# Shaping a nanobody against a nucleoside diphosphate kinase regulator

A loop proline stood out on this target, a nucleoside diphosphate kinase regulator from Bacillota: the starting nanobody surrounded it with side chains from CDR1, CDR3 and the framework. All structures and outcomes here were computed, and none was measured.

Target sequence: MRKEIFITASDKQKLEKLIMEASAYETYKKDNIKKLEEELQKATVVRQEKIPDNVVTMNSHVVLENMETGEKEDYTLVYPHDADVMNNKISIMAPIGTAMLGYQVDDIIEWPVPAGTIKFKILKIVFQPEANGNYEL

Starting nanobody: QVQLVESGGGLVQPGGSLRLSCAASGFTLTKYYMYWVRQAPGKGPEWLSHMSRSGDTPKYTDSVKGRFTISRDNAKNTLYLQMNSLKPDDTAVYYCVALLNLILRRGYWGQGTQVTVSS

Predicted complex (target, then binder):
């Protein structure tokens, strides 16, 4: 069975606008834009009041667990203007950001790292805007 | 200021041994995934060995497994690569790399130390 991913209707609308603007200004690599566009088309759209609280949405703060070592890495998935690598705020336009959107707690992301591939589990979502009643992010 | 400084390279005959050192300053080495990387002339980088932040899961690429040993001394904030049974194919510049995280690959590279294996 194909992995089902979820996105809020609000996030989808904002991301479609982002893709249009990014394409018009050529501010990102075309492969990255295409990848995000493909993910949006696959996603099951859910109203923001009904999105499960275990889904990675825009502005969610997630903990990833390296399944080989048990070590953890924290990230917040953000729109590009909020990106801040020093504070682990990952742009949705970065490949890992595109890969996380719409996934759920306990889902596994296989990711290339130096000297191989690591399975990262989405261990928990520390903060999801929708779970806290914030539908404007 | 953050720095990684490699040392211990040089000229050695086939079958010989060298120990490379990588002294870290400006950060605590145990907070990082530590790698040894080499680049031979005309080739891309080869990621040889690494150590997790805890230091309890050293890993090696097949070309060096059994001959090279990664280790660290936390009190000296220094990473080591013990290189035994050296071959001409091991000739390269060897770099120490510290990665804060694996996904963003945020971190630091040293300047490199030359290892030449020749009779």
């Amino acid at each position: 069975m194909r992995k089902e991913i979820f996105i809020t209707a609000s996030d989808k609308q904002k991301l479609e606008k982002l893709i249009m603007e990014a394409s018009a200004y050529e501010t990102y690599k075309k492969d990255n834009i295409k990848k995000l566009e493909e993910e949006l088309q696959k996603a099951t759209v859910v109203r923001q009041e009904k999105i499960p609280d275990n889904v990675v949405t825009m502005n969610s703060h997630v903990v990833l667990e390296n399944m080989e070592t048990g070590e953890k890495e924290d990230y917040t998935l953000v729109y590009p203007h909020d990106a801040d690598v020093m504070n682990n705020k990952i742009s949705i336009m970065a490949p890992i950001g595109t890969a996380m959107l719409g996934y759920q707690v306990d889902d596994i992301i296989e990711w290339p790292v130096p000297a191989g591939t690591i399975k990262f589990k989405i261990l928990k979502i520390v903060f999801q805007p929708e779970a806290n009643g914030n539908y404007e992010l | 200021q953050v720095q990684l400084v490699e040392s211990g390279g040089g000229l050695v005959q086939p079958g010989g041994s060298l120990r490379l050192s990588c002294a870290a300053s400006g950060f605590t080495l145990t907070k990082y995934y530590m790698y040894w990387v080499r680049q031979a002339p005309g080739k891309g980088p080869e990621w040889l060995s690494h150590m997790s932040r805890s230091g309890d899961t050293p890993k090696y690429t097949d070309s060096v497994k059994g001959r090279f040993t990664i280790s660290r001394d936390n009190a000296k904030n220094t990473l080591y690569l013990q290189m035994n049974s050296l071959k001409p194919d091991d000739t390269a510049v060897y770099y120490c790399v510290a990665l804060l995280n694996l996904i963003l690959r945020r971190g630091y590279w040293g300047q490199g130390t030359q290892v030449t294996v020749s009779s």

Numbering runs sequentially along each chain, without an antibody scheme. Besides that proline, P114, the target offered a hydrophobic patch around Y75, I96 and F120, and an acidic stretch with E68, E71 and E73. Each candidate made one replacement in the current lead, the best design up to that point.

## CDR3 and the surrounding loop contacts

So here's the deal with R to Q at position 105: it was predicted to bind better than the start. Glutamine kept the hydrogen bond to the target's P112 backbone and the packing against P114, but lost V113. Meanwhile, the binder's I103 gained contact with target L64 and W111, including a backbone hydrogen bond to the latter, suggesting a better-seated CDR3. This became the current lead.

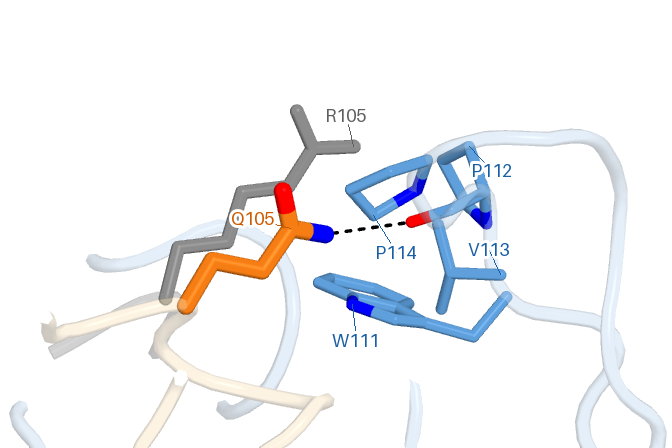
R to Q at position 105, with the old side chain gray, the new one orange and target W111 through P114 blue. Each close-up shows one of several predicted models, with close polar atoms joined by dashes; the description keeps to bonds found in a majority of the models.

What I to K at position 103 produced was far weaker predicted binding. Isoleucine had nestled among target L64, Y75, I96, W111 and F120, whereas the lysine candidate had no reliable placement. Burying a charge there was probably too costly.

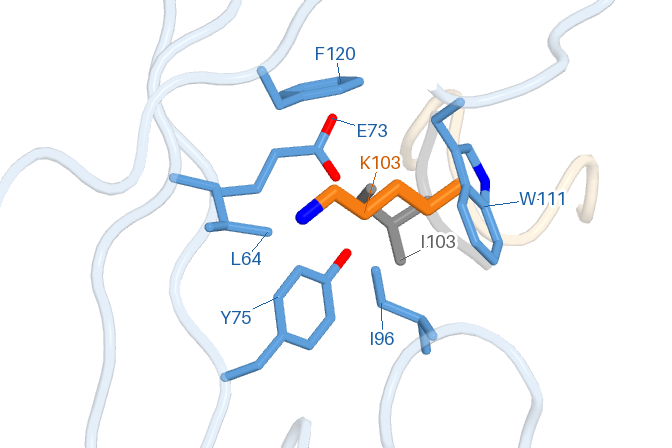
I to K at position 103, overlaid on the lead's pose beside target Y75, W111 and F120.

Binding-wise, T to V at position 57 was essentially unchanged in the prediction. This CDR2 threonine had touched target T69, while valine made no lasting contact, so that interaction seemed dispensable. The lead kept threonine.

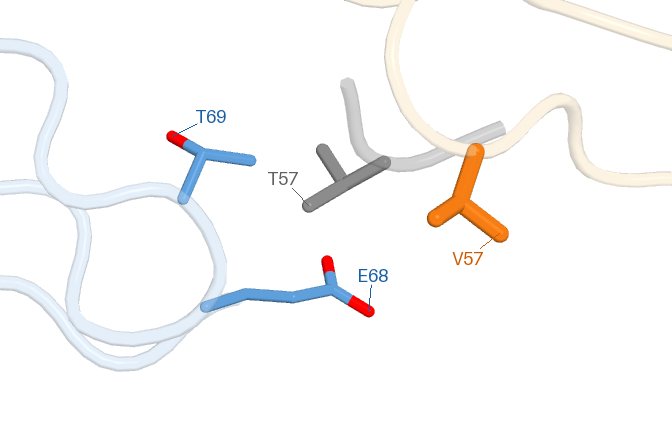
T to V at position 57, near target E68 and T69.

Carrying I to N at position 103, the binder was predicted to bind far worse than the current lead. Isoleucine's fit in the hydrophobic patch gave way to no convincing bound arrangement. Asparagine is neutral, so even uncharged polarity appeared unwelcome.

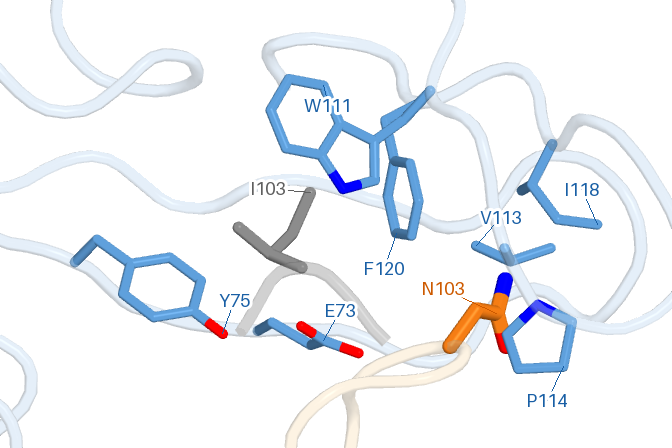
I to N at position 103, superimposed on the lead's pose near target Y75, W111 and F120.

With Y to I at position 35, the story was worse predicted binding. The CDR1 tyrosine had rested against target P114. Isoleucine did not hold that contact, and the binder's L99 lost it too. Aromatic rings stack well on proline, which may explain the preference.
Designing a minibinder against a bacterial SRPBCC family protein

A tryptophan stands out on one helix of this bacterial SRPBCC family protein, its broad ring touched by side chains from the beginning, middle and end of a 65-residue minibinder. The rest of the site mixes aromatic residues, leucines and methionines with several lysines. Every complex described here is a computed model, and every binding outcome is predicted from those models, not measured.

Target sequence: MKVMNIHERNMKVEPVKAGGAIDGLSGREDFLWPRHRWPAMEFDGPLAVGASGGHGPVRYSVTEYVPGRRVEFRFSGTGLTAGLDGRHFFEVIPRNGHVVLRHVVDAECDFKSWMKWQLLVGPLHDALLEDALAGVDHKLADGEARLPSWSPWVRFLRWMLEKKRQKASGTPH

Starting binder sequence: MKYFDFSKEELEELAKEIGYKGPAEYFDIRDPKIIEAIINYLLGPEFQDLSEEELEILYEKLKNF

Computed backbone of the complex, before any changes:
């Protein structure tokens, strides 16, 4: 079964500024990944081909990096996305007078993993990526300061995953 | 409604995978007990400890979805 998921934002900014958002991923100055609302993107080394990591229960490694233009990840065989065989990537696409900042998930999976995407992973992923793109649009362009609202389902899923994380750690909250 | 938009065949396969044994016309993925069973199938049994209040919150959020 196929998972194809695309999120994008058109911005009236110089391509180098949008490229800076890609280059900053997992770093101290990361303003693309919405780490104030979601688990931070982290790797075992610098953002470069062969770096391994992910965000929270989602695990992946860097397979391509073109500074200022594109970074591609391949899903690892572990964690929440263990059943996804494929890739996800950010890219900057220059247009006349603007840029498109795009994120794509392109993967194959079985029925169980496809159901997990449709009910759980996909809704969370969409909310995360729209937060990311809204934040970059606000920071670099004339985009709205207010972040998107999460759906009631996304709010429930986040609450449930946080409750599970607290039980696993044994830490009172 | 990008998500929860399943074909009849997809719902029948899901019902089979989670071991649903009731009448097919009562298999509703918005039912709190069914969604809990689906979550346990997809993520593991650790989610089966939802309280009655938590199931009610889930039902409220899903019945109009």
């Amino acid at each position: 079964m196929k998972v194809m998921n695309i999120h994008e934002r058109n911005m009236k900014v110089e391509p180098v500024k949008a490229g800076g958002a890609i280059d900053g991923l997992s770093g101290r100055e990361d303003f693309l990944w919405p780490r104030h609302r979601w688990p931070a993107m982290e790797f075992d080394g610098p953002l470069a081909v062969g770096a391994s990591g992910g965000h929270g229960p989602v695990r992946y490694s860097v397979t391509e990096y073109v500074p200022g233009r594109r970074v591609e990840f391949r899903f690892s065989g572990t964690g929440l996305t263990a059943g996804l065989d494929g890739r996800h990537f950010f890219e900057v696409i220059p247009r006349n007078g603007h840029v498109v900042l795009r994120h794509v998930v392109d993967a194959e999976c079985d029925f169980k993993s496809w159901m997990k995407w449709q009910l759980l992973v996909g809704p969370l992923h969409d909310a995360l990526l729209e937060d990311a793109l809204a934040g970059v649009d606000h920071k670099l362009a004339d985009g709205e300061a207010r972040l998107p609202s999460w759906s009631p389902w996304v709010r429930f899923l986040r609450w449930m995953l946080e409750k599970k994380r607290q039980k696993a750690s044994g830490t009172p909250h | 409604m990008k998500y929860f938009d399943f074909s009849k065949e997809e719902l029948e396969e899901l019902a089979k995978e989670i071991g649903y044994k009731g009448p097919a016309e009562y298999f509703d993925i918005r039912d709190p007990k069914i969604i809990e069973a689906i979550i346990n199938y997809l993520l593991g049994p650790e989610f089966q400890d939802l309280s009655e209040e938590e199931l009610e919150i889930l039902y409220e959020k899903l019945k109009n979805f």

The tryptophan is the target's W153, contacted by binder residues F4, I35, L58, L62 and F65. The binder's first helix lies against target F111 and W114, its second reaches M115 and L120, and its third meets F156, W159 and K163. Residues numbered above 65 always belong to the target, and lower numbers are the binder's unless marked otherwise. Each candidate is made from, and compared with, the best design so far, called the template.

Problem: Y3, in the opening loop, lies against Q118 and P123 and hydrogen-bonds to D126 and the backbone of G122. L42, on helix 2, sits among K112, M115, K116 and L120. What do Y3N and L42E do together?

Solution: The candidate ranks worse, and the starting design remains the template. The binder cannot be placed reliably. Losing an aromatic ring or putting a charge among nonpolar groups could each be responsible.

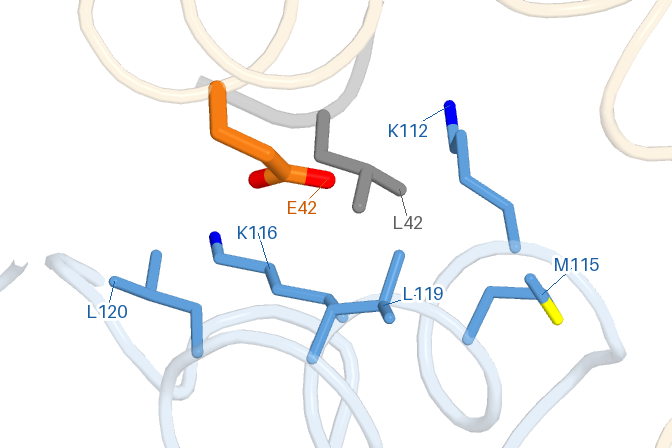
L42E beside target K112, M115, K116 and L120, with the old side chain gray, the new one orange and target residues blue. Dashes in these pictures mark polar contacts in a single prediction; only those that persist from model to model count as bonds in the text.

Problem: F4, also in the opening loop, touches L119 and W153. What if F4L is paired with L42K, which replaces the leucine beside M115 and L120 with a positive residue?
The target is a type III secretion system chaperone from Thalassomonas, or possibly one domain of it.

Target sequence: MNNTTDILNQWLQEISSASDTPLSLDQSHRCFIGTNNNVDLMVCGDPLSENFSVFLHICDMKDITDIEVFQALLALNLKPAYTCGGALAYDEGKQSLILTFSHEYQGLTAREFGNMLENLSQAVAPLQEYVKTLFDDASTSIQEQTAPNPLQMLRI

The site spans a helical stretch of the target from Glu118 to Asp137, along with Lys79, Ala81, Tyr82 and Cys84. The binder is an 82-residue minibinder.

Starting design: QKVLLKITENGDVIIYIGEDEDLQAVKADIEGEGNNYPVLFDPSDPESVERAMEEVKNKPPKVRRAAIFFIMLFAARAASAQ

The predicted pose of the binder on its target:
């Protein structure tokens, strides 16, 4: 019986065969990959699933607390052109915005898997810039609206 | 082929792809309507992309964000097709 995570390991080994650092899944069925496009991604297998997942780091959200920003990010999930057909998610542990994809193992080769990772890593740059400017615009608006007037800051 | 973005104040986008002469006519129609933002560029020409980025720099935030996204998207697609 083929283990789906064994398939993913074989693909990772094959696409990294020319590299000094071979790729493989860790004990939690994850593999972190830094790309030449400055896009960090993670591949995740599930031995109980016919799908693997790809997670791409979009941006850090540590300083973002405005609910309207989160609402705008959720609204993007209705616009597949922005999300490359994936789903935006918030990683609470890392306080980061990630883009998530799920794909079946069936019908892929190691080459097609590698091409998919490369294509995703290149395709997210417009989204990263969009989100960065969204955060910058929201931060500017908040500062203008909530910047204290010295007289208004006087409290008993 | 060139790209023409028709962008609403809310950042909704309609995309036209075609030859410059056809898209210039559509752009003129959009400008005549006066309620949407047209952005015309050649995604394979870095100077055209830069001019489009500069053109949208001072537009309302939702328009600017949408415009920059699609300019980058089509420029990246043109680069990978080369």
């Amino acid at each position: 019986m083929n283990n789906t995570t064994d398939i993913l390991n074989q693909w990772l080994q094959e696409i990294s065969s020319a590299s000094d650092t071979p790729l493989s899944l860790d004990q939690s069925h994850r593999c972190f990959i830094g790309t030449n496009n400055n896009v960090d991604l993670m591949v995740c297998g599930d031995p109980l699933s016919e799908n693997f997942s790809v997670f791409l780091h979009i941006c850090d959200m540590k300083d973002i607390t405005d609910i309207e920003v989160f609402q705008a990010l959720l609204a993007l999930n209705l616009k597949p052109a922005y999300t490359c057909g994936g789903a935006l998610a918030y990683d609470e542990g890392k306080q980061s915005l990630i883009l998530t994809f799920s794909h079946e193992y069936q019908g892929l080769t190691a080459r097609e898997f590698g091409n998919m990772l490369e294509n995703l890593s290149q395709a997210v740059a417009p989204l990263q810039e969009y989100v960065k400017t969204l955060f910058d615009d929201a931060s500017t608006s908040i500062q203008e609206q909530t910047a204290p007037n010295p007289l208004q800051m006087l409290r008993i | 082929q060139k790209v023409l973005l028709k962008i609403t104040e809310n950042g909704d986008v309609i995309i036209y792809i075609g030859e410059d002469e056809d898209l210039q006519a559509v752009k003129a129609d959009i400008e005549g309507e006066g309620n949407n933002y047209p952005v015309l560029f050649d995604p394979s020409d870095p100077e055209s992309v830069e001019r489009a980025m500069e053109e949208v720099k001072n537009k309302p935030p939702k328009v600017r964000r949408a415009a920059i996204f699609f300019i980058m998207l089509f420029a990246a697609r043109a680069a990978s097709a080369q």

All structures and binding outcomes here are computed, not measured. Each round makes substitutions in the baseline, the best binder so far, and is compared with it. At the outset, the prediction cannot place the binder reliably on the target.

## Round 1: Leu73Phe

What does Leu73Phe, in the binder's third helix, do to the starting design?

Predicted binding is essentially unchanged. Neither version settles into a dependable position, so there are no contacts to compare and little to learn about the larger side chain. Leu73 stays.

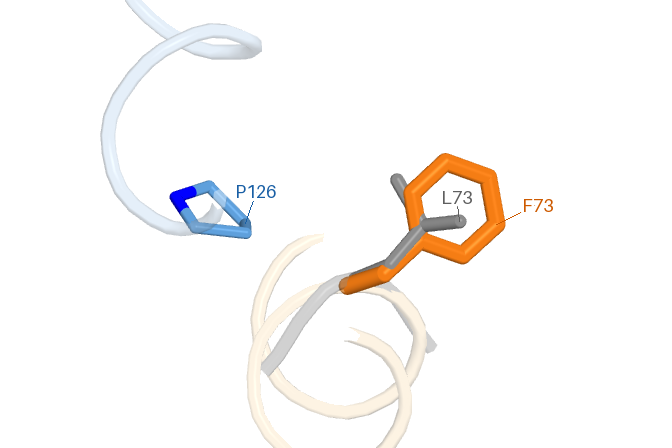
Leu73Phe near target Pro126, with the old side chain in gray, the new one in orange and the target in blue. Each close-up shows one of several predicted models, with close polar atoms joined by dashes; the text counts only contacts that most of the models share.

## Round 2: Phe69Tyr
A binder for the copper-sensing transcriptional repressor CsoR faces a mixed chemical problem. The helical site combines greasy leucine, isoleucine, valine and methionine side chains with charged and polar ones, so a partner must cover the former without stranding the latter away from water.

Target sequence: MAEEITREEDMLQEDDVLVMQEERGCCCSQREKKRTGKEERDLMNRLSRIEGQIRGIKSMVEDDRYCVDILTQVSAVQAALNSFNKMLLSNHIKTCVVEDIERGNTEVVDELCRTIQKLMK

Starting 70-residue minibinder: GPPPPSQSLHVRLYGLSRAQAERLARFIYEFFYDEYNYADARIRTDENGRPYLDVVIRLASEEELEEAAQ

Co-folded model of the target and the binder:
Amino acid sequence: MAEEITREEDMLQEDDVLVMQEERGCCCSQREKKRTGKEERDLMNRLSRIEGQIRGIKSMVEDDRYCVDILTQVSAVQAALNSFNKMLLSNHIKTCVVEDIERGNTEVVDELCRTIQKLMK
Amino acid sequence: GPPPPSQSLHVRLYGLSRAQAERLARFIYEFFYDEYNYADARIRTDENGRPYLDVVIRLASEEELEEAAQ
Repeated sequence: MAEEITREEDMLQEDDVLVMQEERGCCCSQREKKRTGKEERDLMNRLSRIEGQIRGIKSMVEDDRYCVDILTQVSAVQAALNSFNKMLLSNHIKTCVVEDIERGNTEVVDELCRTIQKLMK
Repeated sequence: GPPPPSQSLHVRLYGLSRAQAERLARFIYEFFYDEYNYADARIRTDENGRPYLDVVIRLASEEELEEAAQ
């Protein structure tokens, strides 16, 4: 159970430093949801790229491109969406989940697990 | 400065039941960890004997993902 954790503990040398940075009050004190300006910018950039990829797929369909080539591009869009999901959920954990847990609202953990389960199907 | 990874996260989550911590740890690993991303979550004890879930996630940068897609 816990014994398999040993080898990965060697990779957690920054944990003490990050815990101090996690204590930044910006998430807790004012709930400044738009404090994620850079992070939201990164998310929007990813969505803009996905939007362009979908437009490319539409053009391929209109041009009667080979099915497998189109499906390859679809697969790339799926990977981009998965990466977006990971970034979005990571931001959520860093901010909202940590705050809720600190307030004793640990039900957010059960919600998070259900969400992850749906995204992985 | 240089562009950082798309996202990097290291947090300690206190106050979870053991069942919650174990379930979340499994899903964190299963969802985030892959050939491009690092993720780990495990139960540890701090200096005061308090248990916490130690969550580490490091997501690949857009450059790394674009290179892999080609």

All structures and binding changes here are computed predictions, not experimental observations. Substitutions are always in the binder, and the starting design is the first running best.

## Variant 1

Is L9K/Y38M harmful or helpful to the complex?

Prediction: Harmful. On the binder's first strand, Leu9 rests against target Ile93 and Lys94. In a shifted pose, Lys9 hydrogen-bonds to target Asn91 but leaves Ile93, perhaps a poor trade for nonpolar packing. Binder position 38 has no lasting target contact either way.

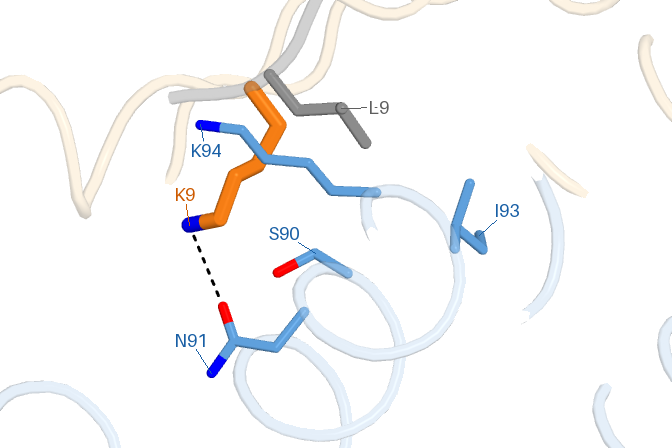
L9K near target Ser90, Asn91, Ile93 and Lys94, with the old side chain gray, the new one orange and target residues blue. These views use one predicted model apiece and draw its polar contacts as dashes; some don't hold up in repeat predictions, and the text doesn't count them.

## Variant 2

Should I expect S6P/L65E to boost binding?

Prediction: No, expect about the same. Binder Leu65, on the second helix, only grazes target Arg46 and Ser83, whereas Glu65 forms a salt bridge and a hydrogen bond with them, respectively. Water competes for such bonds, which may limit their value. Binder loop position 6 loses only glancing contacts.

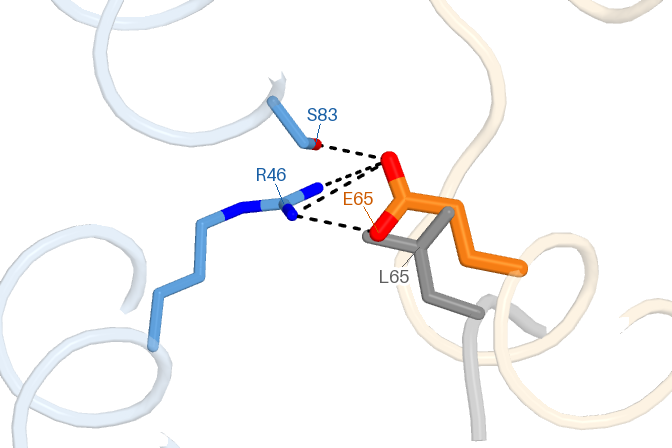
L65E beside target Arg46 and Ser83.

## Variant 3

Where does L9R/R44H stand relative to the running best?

——

▶ _Exercise aim_
Copy the material above word for word, taking the first line, the line containing "Predicted complex (target, then", and every line between them, and nothing else.

▶ _Final answer_
# Shaping a nanobody against a nucleoside diphosphate kinase regulator

A loop proline stood out on this target, a nucleoside diphosphate kinase regulator from Bacillota: the starting nanobody surrounded it with side chains from CDR1, CDR3 and the framework. All structures and outcomes here were computed, and none was measured.

Target sequence: MRKEIFITASDKQKLEKLIMEASAYETYKKDNIKKLEEELQKATVVRQEKIPDNVVTMNSHVVLENMETGEKEDYTLVYPHDADVMNNKISIMAPIGTAMLGYQVDDIIEWPVPAGTIKFKILKIVFQPEANGNYEL

Starting nanobody: QVQLVESGGGLVQPGGSLRLSCAASGFTLTKYYMYWVRQAPGKGPEWLSHMSRSGDTPKYTDSVKGRFTISRDNAKNTLYLQMNSLKPDDTAVYYCVALLNLILRRGYWGQGTQVTVSS

Predicted complex (target, then binder):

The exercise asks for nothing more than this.